Она улыбнулась и засверкала белыми, сделанными зубами. Потом я видел слезу, потом тишина, потом взгляд, тот самый взгляд, что ты видишь у раненного зверя, когда собираешься его добить.
- Не знаю, не знаю, не знаю… Прошептал я, и почувствовал, что мог бы шептать эти слова до бесконечности. Мы говорили долго, много, и, в основном, ни о чём, слова разбегались, соединялись, строили чувства, и я сильно пытался её поддержать, но не мог. Ни о чём, мне было нечего сказать, кроме того, что я не знаю, да, и друг мой, её муж, то звонил, то слал фото из Европы со своей Настей, отдых есть отдых, и ему, видимо, было хорошо. А я не знаю!
Мы расстались с Надей, и я видел, как статная женщина, как она, гордая и красивая когда-то и несчастная теперь, вышла из этой маленькой «кафешки» в центре, видел, как она села в машину, видел, как она уехала.

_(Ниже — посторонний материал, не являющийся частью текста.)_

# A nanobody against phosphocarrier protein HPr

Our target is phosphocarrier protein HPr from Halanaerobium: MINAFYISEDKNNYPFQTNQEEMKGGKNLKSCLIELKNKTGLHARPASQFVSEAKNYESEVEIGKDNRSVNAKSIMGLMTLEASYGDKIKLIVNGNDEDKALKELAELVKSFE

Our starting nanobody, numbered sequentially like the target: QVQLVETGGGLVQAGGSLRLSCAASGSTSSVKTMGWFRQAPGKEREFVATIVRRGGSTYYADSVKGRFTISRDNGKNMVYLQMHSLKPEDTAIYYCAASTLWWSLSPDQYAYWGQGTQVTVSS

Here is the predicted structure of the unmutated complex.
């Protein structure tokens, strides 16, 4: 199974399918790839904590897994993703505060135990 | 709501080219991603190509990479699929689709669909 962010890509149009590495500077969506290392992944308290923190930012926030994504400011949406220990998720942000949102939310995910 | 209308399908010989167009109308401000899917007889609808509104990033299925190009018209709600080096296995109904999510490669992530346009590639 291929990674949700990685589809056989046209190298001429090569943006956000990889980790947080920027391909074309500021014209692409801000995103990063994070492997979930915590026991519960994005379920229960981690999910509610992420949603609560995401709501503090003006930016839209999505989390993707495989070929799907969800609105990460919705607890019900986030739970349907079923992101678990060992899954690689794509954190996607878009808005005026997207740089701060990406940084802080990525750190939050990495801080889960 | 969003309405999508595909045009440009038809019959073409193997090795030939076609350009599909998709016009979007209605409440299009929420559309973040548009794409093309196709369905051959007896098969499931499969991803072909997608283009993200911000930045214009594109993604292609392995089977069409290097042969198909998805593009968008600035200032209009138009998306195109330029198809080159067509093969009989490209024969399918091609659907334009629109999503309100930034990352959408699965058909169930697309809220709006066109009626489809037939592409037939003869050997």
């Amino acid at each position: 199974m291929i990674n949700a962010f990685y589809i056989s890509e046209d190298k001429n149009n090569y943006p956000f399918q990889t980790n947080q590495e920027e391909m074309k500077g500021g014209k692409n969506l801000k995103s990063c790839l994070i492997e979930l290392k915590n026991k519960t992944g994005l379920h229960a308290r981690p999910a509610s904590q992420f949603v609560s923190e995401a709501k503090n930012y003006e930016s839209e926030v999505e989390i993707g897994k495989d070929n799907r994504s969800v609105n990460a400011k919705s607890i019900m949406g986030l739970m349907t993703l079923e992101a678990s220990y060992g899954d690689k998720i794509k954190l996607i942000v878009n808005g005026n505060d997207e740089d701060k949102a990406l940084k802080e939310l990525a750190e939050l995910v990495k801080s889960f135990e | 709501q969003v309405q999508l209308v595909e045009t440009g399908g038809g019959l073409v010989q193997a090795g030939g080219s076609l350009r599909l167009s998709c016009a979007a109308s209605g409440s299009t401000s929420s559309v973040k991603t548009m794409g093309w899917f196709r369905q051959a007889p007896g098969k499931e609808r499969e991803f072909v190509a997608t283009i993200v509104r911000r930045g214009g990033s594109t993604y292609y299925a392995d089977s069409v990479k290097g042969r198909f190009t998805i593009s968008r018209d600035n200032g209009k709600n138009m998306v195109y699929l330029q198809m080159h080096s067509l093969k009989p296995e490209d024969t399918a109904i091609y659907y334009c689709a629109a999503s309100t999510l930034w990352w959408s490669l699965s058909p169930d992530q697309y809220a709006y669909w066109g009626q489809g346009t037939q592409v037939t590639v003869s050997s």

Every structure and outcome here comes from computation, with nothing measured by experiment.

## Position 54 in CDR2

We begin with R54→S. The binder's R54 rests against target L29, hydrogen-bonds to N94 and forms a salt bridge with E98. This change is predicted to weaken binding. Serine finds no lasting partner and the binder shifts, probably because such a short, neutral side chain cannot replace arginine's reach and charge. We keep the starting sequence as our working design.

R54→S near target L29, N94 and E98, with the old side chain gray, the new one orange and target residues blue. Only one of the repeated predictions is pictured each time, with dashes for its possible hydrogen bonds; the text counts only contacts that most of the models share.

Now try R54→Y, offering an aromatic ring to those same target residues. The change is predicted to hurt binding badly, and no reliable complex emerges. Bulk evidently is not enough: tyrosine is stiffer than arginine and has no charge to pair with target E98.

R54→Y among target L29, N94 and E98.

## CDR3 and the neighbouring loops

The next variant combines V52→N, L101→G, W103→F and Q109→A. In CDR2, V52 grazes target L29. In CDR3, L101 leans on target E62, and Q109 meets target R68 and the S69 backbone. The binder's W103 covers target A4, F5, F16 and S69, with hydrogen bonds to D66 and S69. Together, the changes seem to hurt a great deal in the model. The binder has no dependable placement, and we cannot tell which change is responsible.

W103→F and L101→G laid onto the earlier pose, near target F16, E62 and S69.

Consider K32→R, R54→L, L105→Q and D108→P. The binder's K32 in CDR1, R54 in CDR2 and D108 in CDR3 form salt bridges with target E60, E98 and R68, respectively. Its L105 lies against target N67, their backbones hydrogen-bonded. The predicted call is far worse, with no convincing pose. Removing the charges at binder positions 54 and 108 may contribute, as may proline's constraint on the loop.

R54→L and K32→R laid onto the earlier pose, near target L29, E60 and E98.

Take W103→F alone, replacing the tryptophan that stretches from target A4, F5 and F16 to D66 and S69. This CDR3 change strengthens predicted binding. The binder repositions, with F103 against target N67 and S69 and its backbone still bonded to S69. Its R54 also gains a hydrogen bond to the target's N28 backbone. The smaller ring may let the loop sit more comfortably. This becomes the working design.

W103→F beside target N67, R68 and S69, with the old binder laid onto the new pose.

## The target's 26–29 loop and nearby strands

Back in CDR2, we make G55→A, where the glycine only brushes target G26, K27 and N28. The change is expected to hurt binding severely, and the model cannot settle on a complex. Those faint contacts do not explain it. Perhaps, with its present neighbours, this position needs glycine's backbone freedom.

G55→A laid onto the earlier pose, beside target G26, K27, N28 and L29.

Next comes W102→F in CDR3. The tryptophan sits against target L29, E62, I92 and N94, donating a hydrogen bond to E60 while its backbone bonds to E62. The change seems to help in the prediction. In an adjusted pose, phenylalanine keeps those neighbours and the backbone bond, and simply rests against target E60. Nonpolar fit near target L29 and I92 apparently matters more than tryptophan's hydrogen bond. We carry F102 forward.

Посмотрев на это, я взял сразу два бокала коньяка. Выпил. Замельтешил душой среди своих мыслей. Плакать ли, оценивать или осуждать я уже не мог, они мне оба слишком дороги. Я случайно, как это бывает с теми, кто хочет чем-то себя занять или изобразить действие, ощупал свои карманы, и достал из заднего кормашка «джинс» бумажечку стоимостью почти пятидесяти лет: «Настя, 8921..…., позвони.»
И что делать? Что делать с теми осколками хрустальной вазы, что упав с небольшой высоты стола жизни в пропасть ошибок рассыпаются по всему полу? Собрать и выбросить? Склеить? Или оставить на полу?